Une étude de 2012, menée en Floride, a révélé que des jurys entièrement blancs avaient condamné des Noirs à un taux supérieur de 16 points de pourcentage à celui des accusés blancs. Or, cet écart disparaissait lorsque le jury comprenait au moins un Noir, selon l’étude. 

«L’impact de la composition ethnique du bassin de candidats jurés et des jurys choisis constitue un facteur qui mérite beaucoup plus d’attention et d’analyse, afin d’assurer l’équité du système judiciaire», conclut l’étude américaine.

Une autre étude américaine, menée en 2014, a par ailleurs suggéré que les jurés plus âgés étaient beaucoup plus susceptibles que les plus jeunes de prononcer un verdict de culpabilité. «Si un accusé de sexe masculin fait face, de façon tout à fait aléatoire, à un jury dont l’âge moyen est supérieur à 50 ans, le risque qu’il soit reconnu coupable augmente d’environ 13 points de pourcentage comparativement à un jury dont l’âge moyen serait inférieur à 50 ans», concluait cette étude.

«Ces conclusions impliquent que de nombreuses causes sont jugées différemment pour des motifs qui sont totalement indépendants de la vraie nature de la preuve.»

Représentativité des jurys

Shamena Anwar, coautrice des articles scientifiques américains, déclarait en entrevue cette semaine que les jurys peuvent être très peu représentatifs de leur communauté, en raison du processus même de sélection des jurés. La recherche, qui montre que l’âge et l’origine ethnique des jurés jouent un rôle substantiel dans les verdicts et les condamnations, indique que la démographie est «assurément» importante, a déclaré Mme Anwar.

En conséquence, la collecte des données était importante pour comprendre ce phénomène, estime cette économiste qui étudie la justice criminelle et les disparités basées sur l’ethnie auprès de l’organisme à but non lucratif Rand Corporation. «Si on ne collige pas ces données, on n’a pas accès au problème, a déclaré Mme Anwar.
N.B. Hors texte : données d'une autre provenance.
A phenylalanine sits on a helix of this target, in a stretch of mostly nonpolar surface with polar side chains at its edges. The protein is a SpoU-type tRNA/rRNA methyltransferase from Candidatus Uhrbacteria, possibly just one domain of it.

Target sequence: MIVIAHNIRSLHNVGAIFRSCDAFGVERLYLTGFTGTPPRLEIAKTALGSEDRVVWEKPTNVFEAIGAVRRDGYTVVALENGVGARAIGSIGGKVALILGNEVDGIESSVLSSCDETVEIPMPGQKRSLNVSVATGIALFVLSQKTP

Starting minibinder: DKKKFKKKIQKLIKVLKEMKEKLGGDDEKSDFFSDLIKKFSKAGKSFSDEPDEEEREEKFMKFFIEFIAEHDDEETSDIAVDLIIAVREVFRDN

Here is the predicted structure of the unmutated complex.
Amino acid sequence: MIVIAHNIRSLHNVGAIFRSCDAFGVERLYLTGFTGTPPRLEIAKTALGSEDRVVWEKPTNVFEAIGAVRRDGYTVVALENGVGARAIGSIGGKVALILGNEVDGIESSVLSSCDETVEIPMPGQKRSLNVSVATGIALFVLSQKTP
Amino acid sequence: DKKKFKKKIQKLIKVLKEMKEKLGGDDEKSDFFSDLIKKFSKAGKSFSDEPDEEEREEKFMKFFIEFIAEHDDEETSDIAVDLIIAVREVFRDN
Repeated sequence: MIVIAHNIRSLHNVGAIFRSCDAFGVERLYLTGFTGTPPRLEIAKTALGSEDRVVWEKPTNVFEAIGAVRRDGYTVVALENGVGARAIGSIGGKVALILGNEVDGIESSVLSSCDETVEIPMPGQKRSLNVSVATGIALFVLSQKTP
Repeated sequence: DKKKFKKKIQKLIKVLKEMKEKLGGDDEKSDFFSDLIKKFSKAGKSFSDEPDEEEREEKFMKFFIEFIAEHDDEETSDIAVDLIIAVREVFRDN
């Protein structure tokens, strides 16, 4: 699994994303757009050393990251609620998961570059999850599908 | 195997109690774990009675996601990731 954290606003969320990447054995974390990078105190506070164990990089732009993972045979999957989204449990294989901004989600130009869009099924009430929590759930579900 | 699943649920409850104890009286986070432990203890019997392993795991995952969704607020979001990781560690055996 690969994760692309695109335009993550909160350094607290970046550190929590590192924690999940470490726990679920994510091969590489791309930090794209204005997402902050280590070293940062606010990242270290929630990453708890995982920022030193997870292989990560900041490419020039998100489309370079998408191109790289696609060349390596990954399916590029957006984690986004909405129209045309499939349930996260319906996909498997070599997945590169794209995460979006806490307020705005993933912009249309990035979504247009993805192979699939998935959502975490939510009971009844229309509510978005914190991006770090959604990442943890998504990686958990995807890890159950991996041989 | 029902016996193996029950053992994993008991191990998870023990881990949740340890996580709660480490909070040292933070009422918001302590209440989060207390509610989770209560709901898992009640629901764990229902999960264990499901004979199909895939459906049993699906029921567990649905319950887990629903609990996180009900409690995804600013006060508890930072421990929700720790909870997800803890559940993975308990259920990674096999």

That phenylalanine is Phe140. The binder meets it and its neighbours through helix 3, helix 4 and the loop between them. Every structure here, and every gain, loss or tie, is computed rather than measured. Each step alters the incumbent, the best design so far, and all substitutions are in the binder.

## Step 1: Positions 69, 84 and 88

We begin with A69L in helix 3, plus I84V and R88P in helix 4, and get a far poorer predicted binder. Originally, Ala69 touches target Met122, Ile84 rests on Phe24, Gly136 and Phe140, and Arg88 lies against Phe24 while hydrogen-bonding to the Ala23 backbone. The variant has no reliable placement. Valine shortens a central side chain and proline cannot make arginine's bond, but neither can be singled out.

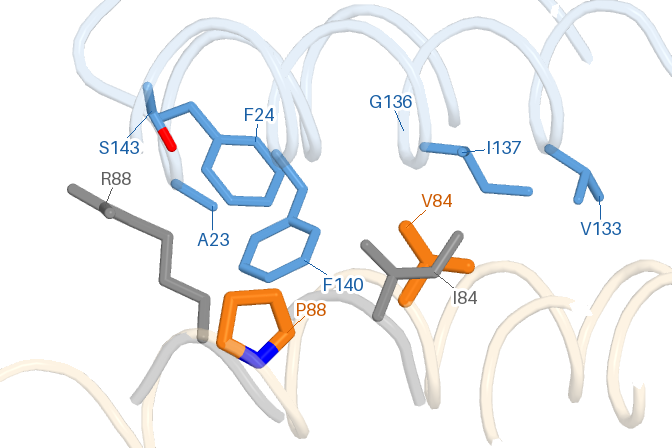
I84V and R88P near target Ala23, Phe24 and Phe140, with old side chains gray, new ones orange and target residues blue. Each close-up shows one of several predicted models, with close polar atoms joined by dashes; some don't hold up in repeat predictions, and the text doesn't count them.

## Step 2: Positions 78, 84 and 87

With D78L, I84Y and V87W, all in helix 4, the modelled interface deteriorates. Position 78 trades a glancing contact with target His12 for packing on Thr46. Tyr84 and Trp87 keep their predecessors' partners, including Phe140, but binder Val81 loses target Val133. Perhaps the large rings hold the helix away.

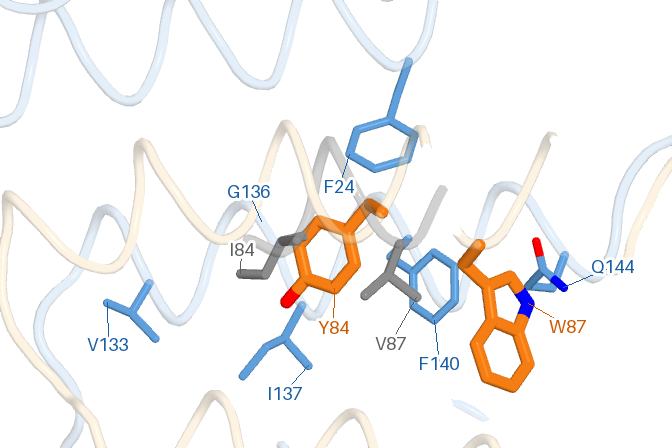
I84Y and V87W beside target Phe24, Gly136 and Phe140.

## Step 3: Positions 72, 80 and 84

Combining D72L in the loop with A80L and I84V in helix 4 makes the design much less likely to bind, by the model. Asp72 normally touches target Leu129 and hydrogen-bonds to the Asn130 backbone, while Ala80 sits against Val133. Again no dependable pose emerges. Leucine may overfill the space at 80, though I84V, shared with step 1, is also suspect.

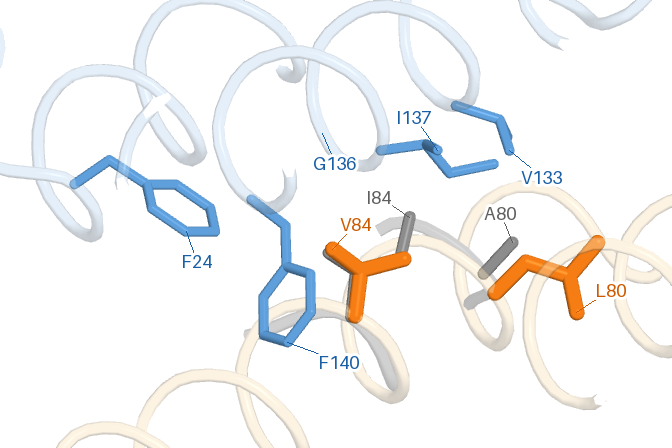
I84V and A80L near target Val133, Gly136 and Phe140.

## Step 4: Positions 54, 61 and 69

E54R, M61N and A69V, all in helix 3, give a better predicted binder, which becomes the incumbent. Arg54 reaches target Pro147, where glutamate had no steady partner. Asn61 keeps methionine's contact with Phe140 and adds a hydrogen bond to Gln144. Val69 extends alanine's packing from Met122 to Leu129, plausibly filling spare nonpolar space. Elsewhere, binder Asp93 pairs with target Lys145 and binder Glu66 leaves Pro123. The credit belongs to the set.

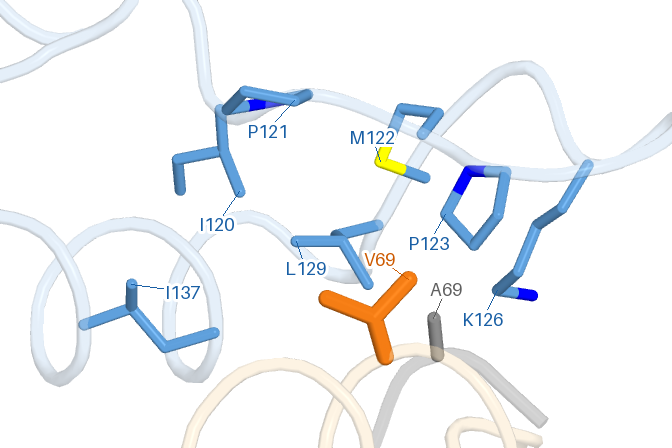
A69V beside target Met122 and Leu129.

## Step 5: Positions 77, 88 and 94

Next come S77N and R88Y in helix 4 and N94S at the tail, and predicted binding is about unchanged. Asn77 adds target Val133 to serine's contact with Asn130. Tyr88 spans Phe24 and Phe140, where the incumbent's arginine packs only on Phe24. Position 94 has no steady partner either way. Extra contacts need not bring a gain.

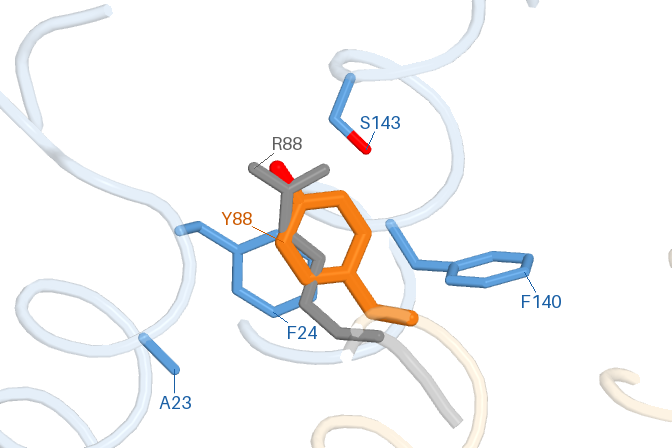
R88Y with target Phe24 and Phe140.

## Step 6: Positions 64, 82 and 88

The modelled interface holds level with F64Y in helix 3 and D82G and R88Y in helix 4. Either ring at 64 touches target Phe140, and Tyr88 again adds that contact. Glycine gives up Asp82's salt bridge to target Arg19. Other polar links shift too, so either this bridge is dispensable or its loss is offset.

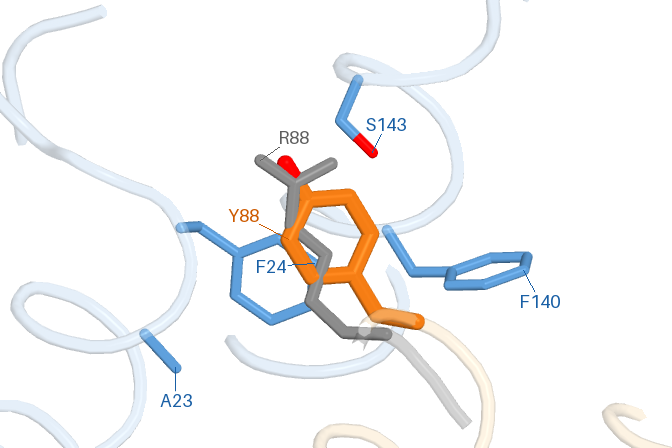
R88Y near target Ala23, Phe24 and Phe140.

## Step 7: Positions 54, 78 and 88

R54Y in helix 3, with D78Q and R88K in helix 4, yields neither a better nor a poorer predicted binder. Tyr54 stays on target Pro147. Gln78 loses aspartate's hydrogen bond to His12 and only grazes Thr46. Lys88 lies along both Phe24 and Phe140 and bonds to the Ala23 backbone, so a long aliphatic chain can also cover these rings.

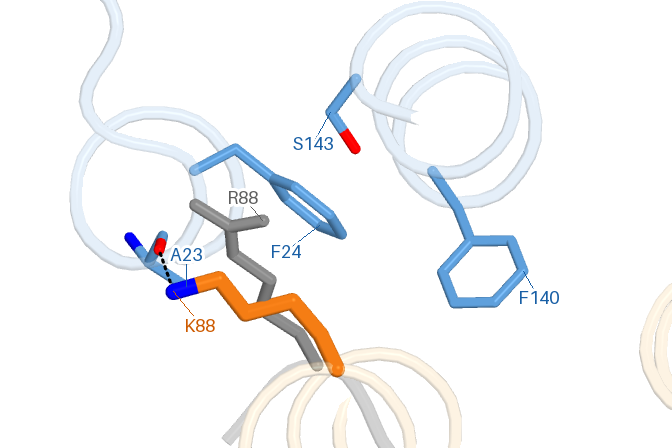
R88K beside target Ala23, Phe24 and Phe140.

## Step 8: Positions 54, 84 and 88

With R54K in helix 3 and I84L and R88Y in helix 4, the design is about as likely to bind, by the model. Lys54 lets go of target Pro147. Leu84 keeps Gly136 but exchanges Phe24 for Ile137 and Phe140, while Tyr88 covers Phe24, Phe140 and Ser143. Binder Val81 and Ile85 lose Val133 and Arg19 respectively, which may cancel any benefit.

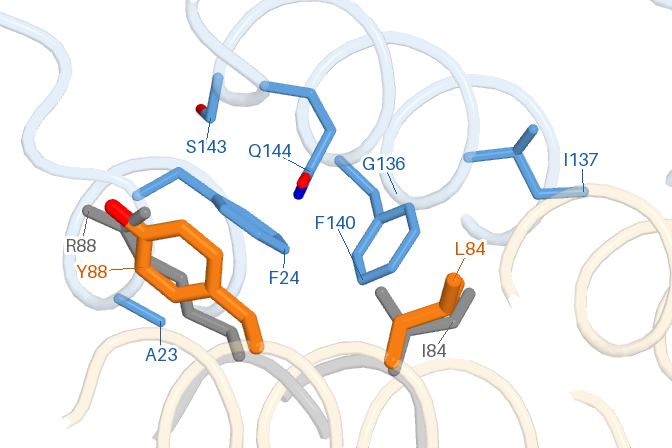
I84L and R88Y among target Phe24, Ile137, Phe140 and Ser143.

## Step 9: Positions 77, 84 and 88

Ce travail démontre que (le profil démographique du jury) peut avoir un impact important sur l’issue du procès.»

Or, une enquête réalisée par La Presse Canadienne a révélé que les provinces et les territoires au Canada ne recueillent presque aucune donnée démographique sur les jurés, malgré les préoccupations concernant les préjugés systémiques et les promesses du gouvernement d’y remédier. L’absence d’informations rend donc presque impossible de déterminer si les jurys reflètent réellement la composition de leur communauté, estiment des experts.
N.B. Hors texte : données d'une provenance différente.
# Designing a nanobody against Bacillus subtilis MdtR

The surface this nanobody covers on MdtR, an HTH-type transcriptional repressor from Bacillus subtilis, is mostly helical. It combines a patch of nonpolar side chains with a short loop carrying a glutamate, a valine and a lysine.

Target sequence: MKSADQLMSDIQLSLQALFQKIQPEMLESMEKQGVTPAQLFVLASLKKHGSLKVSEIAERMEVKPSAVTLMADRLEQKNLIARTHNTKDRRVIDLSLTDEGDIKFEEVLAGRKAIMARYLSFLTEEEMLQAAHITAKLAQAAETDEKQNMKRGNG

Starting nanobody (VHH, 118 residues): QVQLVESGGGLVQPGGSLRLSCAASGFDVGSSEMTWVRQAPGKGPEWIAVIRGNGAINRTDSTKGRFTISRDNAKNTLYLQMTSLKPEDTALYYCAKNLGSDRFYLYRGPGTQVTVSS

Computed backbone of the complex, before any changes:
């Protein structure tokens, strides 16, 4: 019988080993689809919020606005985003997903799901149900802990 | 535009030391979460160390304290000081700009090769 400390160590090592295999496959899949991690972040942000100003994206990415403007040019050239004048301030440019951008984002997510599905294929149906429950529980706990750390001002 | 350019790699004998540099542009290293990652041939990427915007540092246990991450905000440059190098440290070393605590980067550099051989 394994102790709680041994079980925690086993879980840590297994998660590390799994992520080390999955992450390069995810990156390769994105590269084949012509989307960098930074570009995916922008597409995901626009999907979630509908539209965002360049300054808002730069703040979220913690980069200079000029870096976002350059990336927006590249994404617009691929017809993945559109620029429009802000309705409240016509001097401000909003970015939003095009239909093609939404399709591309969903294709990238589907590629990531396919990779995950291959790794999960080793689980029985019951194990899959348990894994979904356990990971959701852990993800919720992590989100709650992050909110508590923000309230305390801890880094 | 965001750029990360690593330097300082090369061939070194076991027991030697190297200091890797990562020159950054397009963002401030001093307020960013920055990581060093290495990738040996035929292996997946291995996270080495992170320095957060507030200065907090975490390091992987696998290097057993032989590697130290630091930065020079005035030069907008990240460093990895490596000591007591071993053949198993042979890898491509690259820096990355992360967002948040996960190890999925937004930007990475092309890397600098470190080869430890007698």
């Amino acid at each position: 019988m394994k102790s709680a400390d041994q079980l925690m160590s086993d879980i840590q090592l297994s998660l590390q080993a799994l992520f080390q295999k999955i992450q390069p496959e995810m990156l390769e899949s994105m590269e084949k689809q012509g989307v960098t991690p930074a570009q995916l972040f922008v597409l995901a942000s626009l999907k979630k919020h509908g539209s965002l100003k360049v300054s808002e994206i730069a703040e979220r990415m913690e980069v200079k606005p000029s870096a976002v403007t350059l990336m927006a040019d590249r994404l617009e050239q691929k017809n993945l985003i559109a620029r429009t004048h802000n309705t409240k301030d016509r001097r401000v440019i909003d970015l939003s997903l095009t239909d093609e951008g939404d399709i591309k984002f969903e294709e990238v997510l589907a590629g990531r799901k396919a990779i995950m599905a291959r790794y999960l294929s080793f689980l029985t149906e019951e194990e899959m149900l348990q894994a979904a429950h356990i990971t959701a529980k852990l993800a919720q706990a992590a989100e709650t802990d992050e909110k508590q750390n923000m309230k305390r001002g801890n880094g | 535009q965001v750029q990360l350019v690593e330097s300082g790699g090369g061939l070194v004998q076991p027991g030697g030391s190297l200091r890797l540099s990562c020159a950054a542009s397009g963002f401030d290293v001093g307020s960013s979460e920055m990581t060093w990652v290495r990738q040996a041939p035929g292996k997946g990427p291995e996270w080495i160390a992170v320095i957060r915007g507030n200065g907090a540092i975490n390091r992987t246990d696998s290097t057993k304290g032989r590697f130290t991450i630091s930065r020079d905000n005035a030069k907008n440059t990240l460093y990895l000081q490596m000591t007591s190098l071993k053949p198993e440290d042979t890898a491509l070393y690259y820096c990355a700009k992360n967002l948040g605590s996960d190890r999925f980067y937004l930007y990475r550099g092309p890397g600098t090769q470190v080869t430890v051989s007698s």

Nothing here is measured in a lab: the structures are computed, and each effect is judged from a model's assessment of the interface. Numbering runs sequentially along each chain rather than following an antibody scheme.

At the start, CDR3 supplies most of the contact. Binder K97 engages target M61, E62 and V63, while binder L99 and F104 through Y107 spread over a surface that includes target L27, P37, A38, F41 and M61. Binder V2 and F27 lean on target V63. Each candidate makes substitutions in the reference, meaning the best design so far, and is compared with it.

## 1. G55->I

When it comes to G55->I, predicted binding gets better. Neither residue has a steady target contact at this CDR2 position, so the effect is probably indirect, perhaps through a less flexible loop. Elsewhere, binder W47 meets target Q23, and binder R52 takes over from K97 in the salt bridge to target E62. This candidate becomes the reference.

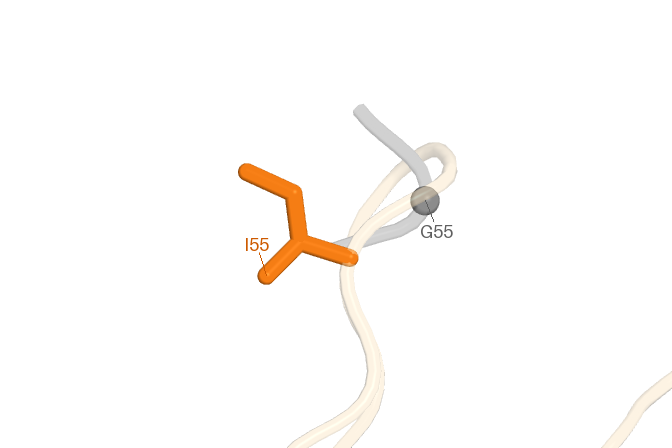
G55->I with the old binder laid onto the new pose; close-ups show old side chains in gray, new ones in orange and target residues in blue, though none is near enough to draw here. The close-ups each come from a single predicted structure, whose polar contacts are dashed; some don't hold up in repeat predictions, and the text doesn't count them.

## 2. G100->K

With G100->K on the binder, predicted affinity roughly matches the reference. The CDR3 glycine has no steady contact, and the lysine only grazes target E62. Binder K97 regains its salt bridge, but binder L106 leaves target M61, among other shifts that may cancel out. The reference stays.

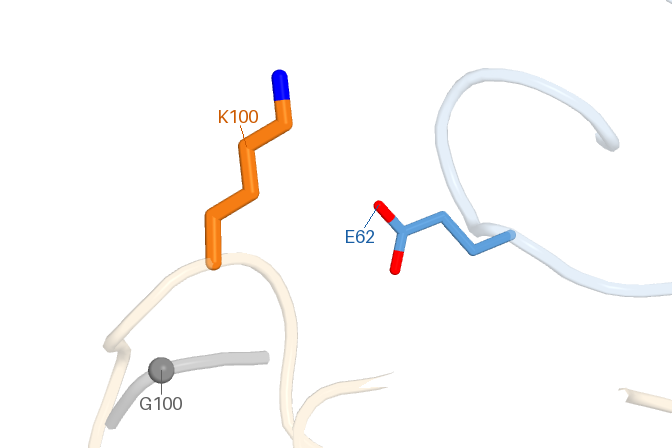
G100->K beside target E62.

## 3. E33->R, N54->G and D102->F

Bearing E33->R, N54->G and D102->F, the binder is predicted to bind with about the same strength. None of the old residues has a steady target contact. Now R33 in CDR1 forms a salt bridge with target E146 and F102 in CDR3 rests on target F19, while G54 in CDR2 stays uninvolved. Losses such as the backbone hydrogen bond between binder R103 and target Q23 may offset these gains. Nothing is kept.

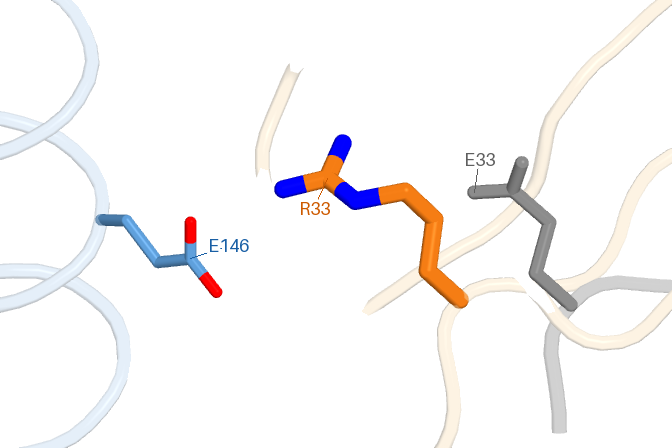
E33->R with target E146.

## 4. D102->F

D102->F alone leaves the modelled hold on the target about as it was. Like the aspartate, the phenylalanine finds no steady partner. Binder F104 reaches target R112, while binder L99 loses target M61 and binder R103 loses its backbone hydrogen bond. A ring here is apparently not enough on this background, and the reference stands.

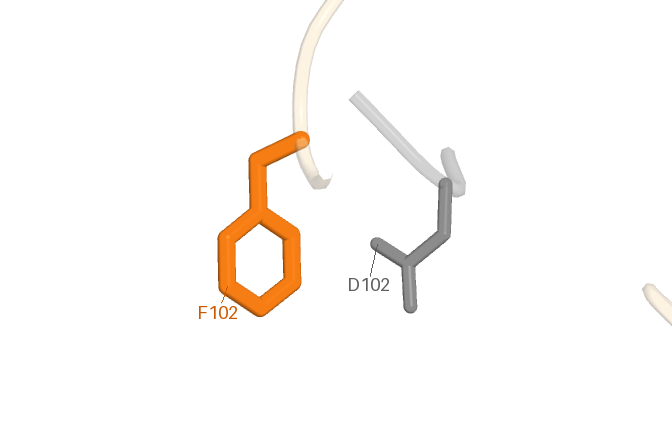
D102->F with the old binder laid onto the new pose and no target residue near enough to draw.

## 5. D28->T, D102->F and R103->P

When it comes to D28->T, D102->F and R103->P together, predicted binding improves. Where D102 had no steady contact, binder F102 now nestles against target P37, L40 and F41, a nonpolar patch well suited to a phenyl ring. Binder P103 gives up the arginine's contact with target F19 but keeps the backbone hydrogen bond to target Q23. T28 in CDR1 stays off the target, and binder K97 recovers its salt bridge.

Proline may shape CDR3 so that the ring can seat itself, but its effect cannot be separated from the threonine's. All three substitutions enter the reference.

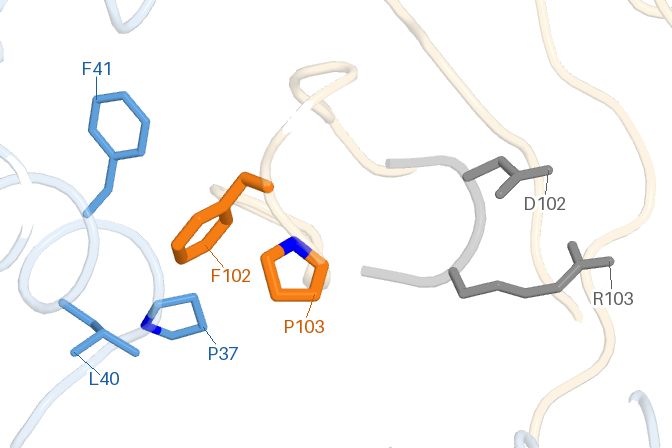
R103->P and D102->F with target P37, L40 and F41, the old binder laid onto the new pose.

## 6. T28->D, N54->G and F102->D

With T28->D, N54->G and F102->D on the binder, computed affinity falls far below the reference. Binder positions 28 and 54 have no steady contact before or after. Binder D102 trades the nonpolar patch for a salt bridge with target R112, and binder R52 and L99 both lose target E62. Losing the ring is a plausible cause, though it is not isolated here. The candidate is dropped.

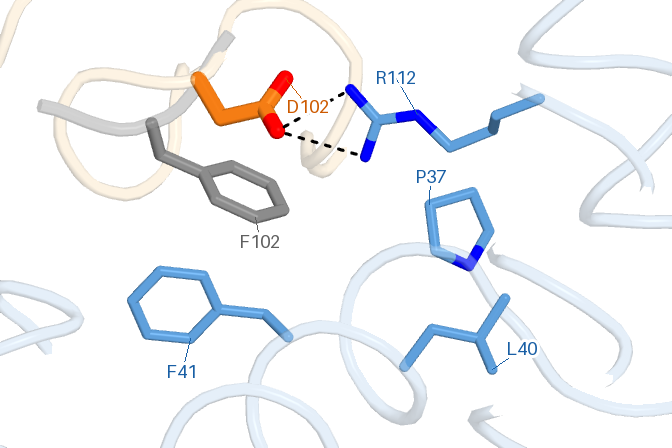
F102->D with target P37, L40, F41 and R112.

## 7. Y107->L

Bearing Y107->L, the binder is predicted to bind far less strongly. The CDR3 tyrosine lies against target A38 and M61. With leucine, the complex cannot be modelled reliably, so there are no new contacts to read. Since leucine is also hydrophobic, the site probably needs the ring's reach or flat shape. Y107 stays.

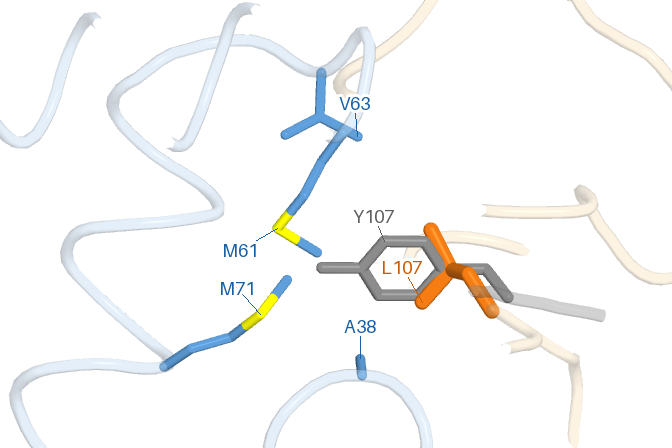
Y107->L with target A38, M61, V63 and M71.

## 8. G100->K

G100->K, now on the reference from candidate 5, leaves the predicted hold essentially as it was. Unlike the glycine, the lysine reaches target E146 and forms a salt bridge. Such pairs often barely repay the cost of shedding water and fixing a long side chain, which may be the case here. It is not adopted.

Colton Fehr, professeur adjoint de criminologie à l’Université Simon Fraser, en Colombie-Britannique, estime que les préjugés peuvent s’infiltrer de plusieurs façons dans un procès, mais le manque de données rend difficile le suivi et l’étude de ce phénomène. «J’aimerais mieux connaître l’ampleur du problème afin que l’on puisse essayer de le régler, plutôt que de l’ignorer.»